Abstract. The majority of ocular pathologies originate from a functional deterioration of intraocular tissues. This age-related deterioration often occurs as a result of changes within the eye. There is growing interest in the role of natural or synthetic compounds, such as carnitine, for blocking, or slowing, the progress of this deterioration. L-carnitine and its derivatives are involved in numerous physiological reactions, including sugar aerobic metabolism, oxidative phosphorylation, fatty acid oxidation and osmosis. While carnitine levels in human ocular tissue are unknown, animal studies indicate that carnitine is differentially distributed within the eye with the highest concentrations reported in the iris, ciliary body and the choroid-retina. In patients with age-related macular degeneration (AMD), acetyl-L-carnitine improved four parameters of visual function, including visual field mean defect, visual acuity, foveal sensitivity and ocular fundus alterations. L-carnitine has also demonstrated antioxidant properties in animal models of oxidative damage. This article reviews the potential use of L-carnitine and its derivatives in age-related ocular pathologies, such as AMD, cataract, glaucoma and dry eye syndrome.
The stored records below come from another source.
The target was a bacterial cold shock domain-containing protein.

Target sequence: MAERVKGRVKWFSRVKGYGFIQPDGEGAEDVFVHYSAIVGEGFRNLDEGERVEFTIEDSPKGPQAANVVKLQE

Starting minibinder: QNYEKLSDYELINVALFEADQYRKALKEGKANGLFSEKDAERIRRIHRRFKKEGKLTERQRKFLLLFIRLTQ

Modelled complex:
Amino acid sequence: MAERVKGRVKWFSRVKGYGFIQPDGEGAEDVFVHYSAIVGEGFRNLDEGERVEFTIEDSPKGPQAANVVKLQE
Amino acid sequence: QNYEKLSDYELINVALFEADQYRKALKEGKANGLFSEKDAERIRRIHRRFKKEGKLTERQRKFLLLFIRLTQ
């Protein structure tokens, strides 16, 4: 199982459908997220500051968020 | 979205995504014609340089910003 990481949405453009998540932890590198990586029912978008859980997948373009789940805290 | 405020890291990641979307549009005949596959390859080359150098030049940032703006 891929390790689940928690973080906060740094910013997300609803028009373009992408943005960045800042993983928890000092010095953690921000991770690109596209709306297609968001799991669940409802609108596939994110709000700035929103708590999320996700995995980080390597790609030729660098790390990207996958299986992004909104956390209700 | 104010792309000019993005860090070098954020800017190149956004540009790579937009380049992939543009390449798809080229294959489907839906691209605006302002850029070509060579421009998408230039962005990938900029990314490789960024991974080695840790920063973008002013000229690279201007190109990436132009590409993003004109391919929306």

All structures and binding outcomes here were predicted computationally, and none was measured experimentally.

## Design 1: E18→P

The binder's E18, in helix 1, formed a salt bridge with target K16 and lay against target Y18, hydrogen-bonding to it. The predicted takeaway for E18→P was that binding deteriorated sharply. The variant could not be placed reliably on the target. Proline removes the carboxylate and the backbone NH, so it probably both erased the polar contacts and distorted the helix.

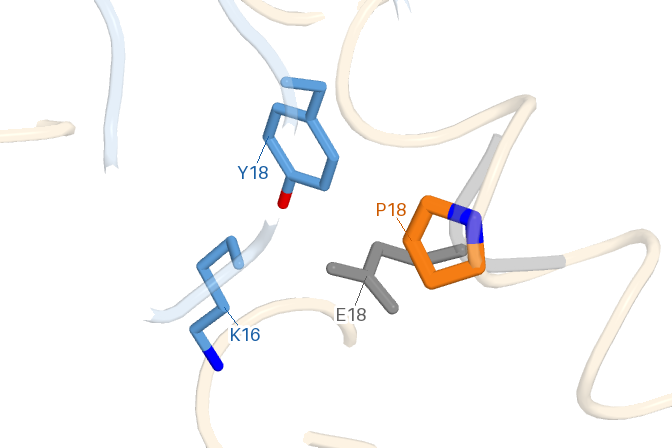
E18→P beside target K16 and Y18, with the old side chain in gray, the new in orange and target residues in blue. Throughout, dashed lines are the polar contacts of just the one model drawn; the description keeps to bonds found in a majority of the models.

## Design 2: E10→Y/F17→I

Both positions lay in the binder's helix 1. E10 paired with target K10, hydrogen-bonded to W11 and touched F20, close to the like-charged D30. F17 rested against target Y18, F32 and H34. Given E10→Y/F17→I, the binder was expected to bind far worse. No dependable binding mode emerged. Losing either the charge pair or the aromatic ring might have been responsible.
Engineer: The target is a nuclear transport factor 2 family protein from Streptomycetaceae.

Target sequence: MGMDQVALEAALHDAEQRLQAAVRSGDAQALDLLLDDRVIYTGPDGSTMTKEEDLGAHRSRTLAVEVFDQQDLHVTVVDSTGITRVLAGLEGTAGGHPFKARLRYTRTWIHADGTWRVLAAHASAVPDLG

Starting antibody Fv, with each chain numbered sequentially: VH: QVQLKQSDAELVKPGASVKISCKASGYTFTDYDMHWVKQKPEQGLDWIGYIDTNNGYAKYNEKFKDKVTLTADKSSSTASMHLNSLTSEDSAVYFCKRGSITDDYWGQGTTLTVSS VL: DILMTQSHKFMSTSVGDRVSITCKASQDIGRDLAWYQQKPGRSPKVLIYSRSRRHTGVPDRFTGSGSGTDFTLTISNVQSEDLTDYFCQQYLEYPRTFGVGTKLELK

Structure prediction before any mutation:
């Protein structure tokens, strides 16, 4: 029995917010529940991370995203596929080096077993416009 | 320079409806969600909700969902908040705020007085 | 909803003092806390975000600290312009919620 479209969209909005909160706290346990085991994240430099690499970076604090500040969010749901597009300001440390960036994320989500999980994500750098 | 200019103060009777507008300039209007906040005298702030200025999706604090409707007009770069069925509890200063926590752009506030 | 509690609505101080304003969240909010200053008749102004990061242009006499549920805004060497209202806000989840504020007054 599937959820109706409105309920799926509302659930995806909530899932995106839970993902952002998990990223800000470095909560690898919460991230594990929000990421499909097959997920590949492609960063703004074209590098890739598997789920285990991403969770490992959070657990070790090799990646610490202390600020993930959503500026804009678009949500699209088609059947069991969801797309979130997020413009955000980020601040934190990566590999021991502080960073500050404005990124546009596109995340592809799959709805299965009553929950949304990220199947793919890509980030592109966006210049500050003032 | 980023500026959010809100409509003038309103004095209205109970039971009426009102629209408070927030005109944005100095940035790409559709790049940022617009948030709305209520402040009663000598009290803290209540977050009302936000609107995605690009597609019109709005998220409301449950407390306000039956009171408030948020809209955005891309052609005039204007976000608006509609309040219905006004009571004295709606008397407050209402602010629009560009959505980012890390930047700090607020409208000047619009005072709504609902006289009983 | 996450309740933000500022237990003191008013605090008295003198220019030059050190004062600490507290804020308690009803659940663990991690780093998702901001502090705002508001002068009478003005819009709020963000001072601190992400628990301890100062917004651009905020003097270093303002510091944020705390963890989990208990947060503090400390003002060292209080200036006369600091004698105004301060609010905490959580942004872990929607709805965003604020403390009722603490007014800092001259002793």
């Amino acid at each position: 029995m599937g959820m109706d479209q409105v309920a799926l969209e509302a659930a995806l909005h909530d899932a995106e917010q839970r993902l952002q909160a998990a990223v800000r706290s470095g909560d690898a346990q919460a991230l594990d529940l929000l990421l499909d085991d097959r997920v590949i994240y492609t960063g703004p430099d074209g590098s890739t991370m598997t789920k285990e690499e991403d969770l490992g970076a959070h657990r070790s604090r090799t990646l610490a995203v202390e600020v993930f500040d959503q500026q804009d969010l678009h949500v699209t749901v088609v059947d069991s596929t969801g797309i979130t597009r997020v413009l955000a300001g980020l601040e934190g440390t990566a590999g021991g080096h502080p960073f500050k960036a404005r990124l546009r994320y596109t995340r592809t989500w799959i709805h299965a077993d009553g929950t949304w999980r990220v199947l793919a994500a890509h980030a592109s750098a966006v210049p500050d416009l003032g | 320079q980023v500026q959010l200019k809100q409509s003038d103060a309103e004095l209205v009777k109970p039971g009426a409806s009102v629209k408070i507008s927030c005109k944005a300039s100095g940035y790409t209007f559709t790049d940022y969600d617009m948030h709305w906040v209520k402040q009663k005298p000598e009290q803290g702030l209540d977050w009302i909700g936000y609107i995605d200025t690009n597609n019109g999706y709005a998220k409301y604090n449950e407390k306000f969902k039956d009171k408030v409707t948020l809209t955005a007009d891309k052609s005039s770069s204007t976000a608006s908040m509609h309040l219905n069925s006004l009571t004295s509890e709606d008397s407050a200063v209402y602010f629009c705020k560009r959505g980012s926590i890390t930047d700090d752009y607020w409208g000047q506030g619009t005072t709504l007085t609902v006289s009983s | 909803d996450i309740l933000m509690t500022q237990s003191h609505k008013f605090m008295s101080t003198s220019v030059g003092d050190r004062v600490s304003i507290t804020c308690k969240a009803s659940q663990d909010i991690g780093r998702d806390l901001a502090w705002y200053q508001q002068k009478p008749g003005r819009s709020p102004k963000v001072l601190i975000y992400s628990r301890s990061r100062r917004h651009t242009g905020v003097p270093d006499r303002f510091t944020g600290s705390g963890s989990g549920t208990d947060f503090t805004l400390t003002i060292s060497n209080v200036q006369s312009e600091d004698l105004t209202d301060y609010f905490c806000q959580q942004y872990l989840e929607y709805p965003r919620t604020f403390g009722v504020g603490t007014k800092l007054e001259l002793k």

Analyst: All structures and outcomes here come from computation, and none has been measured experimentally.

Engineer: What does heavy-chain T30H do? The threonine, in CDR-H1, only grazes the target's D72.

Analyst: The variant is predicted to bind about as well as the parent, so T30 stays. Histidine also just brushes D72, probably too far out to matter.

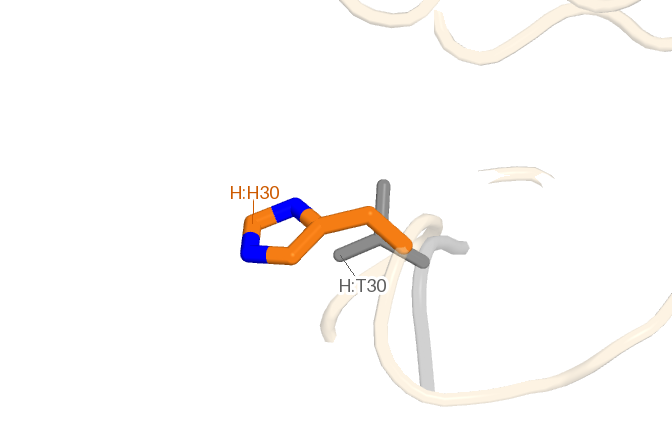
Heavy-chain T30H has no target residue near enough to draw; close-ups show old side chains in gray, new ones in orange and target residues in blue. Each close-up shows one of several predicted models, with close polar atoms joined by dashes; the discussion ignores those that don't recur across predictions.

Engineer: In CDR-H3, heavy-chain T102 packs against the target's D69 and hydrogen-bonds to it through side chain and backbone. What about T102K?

Nałecz KA, Miecz D, Berezowski V, Cecchelli R. Carnitine: transport and physiological functions in the brain. Mol Aspects Med. 2004 Oct-Dec;25(5-6):551-67. doi: 10.1016/j.mam.2004.06.001. 

Abstract. Carnitine (4-N-trimethylammonium-3-hydroxybutyric acid), a compound necessary for a transfer of fatty acids for their oxidation within the cell, accumulates in brain although beta-oxidation of fatty acids is very low in neurons. Carnitine accumulates to lower extent in the brain than in peripheral tissues and the mechanism of its transport through the blood-brain barrier is discussed, with the involvement of two transporters, OCTN2 and B(0,+) being presented. A limitation by the blood-brain barrier of carnitine supply for the brain and the mechanism of its transport to neural cells by a protein belonging to neurotransmitters' transporters superfamily is further discussed. Due to the beneficial effects of administration of acetylcarnitine in case of patients with dementia, the role of this acylcarnitine is presented in the context of neuronal cell metabolism and the role of acetylcarnitine in the synthesis of acetylcholine. The roles of long-chain acyl derivatives of carnitine, in particular palmitoylcarnitine, responsible for interaction with the membranes, lipids acylation and specific interactions with proteins have been summarized. Stimulation of protein palmitoylation and a possibility of changing the acylation status of G proteins is described, as well as interaction of palmitoylcarnitine with protein kinase C. Diminished interaction of the isoform delta of this kinase with GAP-43 (B-50, neuromodulin), whose expression increases upon accumulation of either carnitine or palmitoylcarnitine points to a possible regulation of differentiation by these compounds and their role in neuroregeneration.